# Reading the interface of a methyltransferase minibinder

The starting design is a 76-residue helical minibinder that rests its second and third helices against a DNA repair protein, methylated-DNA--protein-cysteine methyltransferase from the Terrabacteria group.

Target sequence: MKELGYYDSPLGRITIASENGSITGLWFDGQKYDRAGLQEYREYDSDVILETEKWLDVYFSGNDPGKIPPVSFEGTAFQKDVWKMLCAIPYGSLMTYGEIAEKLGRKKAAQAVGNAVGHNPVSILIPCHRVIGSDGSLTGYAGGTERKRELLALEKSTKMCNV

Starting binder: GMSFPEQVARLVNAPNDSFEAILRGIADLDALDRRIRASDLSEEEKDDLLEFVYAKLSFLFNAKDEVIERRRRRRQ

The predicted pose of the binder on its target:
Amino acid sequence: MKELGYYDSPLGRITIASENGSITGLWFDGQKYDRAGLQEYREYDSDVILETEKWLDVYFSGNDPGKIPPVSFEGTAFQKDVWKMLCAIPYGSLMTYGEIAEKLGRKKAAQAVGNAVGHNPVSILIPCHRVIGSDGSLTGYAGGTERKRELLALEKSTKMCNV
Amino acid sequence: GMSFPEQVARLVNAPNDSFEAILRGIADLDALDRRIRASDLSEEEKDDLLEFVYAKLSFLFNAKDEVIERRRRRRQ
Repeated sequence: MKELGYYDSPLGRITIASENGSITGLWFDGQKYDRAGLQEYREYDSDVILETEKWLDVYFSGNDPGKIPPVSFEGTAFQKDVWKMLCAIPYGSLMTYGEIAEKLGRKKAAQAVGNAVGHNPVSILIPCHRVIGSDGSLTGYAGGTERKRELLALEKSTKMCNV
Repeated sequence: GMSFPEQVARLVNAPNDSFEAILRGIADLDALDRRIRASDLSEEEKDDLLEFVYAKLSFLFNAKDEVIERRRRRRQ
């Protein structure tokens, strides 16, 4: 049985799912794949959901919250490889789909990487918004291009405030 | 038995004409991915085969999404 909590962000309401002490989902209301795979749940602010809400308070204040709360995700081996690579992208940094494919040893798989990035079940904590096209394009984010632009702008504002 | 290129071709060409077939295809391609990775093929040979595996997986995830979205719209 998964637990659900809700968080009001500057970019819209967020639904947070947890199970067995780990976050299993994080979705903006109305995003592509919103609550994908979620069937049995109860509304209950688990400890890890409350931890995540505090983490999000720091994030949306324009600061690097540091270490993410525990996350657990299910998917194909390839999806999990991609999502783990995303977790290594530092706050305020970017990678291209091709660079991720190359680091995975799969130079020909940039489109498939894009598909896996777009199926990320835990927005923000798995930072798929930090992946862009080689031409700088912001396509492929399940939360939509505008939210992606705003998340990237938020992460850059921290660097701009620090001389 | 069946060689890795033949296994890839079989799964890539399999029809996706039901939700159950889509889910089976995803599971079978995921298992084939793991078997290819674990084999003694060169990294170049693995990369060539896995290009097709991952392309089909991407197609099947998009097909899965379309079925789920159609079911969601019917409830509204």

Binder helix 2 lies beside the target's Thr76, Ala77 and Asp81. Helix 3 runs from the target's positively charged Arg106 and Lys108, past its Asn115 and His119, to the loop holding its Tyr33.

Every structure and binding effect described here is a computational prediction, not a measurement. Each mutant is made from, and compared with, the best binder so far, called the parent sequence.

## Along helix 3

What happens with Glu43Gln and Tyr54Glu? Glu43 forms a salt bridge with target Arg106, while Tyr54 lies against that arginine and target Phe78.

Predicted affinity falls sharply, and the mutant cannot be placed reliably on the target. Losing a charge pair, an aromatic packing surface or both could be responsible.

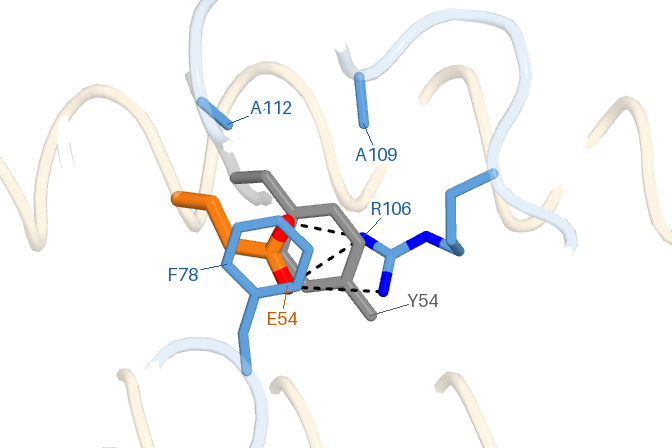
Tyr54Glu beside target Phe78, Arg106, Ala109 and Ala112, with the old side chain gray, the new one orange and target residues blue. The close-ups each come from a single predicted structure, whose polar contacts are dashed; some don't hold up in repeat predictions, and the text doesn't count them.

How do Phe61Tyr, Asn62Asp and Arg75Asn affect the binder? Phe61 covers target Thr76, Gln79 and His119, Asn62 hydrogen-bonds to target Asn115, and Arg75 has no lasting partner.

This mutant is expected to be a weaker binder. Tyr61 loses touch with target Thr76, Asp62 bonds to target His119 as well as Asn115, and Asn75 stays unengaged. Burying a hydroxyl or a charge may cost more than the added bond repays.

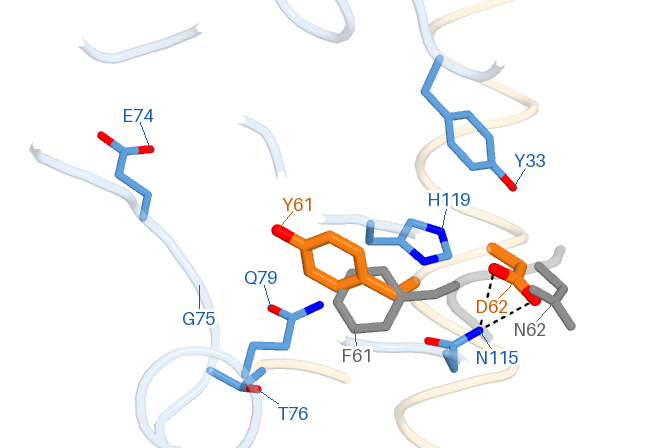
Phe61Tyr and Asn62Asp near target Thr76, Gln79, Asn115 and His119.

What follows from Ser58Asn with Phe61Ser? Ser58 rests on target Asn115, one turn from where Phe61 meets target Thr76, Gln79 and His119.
+ + + + + + +
Exercise directions: The lines from the one containing "This mutant is" to the end of the material must be output exactly, both ends included; no picture may appear.

Answer:
This mutant is expected to be a weaker binder. Tyr61 loses touch with target Thr76, Asp62 bonds to target His119 as well as Asn115, and Asn75 stays unengaged. Burying a hydroxyl or a charge may cost more than the added bond repays.

Phe61Tyr and Asn62Asp near target Thr76, Gln79, Asn115 and His119.

What follows from Ser58Asn with Phe61Ser? Ser58 rests on target Asn115, one turn from where Phe61 meets target Thr76, Gln79 and His119.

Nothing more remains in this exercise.